(Items from a data source)

● ● ●

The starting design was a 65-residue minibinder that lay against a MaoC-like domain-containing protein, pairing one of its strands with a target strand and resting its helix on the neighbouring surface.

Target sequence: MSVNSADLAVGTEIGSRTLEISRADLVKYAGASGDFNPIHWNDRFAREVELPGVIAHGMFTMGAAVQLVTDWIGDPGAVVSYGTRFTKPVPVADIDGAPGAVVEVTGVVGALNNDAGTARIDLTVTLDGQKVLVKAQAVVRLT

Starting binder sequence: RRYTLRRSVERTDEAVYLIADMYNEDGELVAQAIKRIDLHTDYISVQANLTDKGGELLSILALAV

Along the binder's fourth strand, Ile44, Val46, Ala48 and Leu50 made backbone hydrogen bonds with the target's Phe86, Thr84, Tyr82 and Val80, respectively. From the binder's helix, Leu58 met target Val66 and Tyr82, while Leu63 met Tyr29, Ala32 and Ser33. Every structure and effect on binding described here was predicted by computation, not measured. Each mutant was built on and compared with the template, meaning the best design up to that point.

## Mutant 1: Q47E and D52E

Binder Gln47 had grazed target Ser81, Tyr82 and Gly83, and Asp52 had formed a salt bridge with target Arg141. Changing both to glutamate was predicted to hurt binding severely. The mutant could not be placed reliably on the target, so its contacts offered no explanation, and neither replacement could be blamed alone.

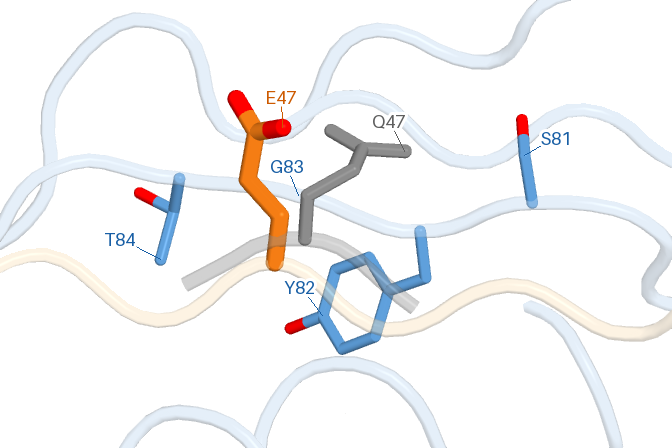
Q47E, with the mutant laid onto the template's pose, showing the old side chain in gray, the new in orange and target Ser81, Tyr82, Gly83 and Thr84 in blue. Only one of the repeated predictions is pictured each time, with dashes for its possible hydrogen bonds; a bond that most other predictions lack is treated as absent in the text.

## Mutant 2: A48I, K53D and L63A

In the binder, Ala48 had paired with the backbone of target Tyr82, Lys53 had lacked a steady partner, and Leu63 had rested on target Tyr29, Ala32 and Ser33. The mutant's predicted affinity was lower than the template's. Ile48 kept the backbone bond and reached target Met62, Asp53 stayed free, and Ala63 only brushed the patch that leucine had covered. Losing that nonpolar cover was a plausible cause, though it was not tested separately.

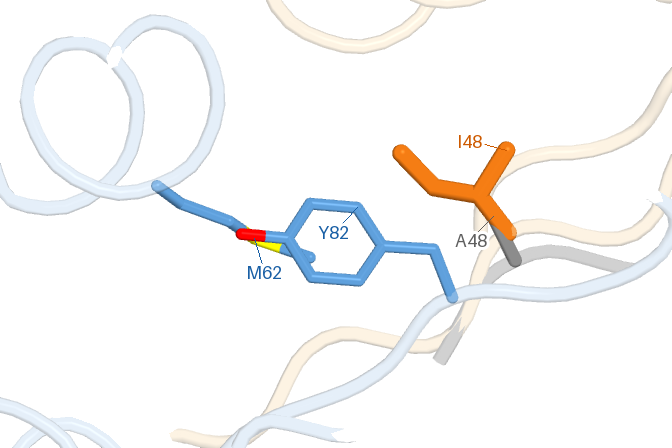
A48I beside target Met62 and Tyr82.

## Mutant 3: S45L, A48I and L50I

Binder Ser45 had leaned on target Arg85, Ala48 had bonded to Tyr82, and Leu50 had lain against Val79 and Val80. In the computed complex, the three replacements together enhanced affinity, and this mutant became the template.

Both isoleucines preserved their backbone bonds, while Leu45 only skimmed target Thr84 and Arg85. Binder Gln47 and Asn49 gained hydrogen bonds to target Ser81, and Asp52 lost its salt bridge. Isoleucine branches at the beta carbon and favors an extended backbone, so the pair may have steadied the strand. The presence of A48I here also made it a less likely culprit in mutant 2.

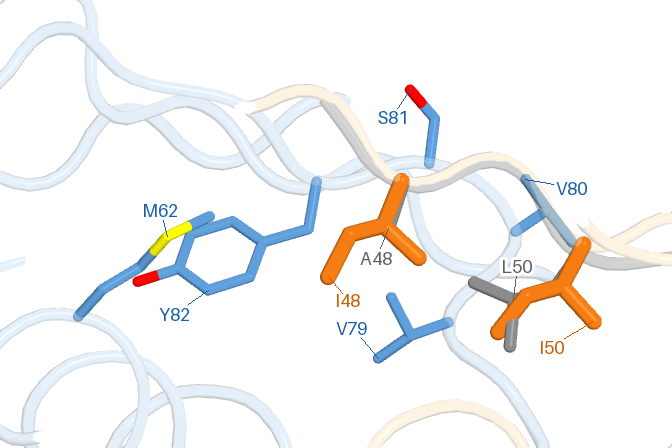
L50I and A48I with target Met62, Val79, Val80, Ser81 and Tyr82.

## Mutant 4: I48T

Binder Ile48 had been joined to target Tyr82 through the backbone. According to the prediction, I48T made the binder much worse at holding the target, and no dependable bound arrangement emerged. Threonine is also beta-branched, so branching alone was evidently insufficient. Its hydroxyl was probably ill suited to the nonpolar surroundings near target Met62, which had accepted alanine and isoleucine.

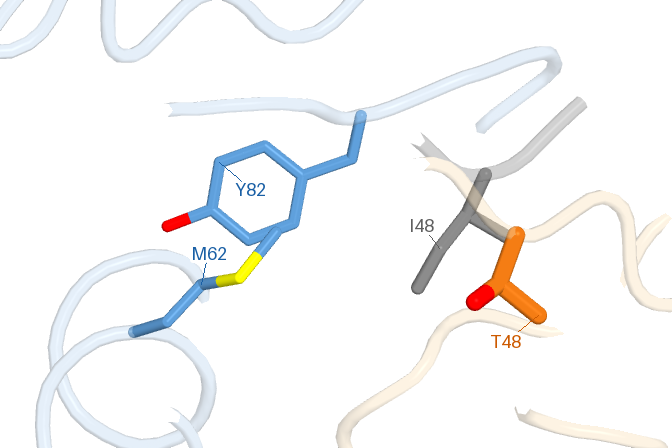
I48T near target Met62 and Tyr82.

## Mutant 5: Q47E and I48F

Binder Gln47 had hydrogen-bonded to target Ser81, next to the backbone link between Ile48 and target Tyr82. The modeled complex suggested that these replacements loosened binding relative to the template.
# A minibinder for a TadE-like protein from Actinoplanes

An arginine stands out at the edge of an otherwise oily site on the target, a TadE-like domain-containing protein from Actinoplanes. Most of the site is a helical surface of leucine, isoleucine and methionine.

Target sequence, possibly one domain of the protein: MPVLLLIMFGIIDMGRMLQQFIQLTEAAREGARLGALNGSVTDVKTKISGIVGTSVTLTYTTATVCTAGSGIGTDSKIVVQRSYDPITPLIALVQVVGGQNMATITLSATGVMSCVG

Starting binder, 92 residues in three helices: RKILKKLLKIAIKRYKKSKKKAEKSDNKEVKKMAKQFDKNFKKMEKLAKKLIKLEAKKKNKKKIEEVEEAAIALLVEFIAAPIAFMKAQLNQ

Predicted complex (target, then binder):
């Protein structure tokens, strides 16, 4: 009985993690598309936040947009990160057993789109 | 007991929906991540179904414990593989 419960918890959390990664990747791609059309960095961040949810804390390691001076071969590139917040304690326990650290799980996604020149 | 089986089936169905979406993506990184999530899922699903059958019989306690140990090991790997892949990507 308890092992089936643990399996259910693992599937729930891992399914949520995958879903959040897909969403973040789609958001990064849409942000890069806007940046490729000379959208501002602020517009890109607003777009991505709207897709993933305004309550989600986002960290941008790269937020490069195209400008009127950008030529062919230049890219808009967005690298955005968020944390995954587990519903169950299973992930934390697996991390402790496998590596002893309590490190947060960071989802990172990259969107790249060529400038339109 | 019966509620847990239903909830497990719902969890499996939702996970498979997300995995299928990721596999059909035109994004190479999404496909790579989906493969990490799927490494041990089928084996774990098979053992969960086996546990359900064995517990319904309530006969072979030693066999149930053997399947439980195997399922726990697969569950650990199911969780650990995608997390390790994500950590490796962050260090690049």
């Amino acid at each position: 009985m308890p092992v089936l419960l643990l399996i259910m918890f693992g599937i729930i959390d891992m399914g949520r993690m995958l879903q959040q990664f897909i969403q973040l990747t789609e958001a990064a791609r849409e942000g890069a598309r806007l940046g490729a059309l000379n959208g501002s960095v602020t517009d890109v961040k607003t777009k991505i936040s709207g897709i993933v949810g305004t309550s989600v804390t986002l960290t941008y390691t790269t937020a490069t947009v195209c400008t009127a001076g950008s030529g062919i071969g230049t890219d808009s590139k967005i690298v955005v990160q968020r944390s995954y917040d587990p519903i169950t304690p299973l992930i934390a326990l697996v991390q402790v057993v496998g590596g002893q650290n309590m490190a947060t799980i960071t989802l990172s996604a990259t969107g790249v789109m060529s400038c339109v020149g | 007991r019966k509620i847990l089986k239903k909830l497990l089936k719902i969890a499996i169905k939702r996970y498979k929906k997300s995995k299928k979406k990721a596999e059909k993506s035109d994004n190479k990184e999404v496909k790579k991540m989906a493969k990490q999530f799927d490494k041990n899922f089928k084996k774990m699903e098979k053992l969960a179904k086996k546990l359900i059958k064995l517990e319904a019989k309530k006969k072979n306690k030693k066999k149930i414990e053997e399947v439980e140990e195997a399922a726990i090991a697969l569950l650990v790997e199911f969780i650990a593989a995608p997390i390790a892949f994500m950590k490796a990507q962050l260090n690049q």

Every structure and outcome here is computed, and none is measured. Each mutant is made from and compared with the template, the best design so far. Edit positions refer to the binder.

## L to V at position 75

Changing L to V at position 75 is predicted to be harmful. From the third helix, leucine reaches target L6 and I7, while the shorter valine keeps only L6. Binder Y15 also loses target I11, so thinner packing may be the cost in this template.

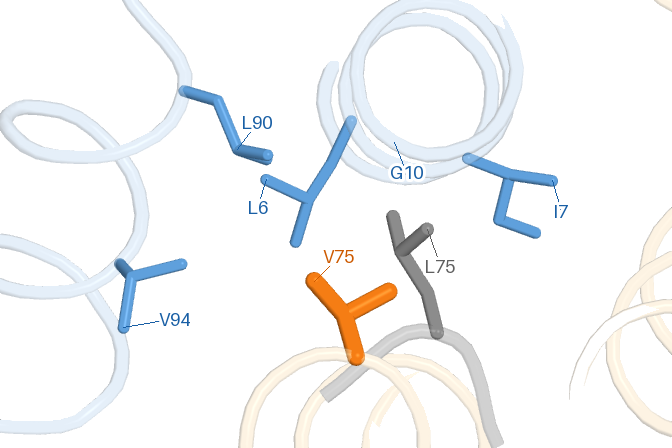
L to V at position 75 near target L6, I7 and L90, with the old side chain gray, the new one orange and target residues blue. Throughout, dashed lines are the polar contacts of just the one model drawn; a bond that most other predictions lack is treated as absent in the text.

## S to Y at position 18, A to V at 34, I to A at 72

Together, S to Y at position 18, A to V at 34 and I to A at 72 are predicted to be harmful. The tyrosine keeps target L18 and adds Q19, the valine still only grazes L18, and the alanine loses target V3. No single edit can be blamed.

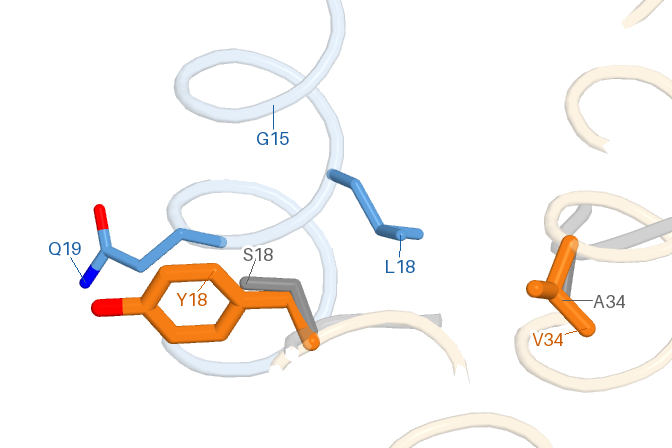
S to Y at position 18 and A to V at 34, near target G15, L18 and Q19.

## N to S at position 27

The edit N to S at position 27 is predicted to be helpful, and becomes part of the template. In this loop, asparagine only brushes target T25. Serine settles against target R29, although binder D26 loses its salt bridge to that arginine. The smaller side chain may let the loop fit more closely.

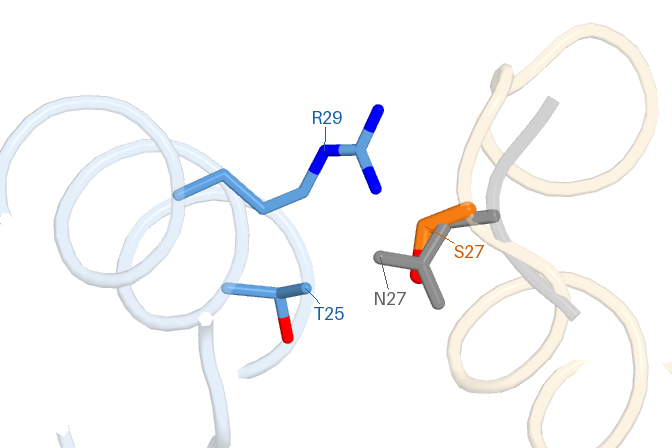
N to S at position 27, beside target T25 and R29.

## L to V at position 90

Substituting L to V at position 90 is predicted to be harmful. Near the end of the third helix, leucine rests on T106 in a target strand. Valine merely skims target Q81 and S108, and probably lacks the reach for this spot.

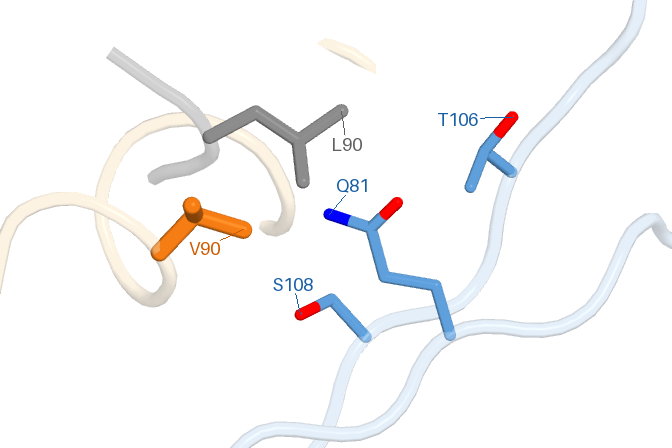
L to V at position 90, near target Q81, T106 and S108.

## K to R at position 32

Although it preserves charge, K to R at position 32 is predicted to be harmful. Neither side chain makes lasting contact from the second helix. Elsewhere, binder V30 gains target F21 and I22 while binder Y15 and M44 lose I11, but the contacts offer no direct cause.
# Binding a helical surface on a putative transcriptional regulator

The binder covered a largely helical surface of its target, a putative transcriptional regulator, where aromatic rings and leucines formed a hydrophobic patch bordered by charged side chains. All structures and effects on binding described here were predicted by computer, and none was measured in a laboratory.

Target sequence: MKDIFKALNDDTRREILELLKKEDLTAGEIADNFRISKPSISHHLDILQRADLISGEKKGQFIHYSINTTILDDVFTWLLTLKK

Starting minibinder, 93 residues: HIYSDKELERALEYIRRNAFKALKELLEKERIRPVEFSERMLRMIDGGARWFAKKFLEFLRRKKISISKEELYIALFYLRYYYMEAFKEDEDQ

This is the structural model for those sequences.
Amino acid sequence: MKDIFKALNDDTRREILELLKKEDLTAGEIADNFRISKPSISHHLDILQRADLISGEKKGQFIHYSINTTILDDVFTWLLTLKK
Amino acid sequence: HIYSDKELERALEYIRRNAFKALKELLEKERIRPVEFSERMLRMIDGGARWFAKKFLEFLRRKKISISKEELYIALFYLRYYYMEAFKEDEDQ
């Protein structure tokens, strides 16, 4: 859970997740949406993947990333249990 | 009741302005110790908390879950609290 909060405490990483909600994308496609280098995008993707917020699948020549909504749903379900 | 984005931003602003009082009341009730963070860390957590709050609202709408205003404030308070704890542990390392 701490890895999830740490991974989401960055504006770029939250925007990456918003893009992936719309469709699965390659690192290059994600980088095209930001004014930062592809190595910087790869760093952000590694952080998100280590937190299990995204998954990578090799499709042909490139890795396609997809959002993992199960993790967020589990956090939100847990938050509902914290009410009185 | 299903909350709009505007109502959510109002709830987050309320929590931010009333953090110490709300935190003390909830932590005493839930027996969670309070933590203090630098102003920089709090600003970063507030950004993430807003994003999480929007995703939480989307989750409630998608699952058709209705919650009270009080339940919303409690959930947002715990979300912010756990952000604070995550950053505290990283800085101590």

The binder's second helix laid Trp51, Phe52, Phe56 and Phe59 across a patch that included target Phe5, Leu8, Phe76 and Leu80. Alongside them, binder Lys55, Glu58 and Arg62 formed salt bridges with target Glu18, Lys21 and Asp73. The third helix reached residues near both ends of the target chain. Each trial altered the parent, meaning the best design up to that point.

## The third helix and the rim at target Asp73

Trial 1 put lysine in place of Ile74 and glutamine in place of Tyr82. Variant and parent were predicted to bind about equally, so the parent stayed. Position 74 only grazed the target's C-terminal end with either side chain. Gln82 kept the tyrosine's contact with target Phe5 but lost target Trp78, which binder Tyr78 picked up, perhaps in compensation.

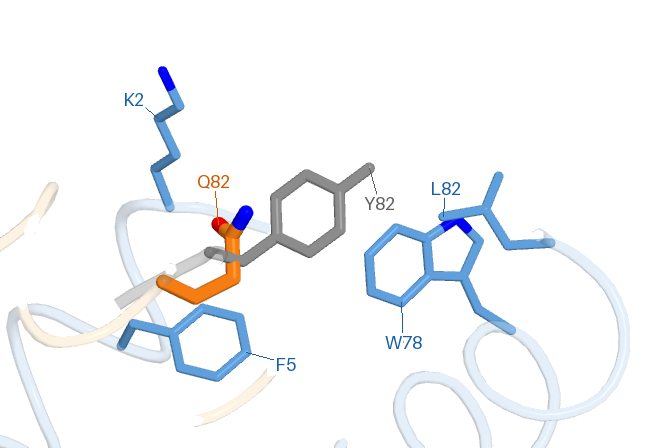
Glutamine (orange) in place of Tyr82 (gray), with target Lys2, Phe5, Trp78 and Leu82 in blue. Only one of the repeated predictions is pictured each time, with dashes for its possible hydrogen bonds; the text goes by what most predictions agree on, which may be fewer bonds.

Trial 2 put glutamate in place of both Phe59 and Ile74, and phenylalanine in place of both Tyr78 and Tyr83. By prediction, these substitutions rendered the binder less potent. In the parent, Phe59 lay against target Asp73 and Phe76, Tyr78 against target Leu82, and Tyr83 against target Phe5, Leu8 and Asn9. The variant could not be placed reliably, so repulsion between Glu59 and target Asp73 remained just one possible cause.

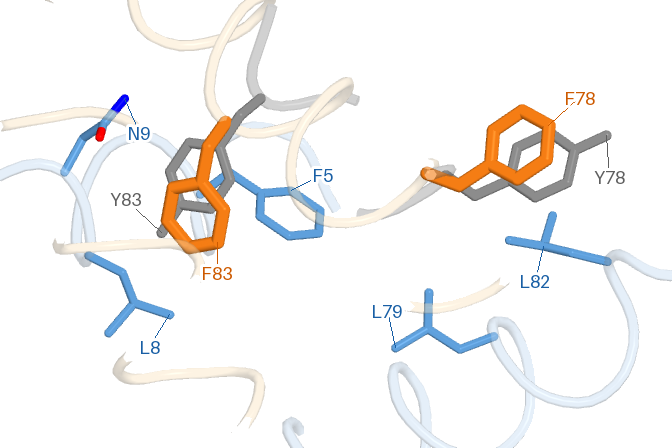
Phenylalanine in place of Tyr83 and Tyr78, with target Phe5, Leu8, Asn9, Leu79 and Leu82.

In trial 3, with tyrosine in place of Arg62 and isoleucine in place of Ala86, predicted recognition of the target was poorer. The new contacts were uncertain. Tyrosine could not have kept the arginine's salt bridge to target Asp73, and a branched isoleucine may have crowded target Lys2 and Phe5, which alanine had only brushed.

● ● ●

### Required work
Of the entries above, repeat exactly the lines from the line with "Starting binder, 92" through the line with "Predicted complex (target, then", both of them included.

### Exercise response
Starting binder, 92 residues in three helices: RKILKKLLKIAIKRYKKSKKKAEKSDNKEVKKMAKQFDKNFKKMEKLAKKLIKLEAKKKNKKKIEEVEEAAIALLVEFIAAPIAFMKAQLNQ

Predicted complex (target, then binder):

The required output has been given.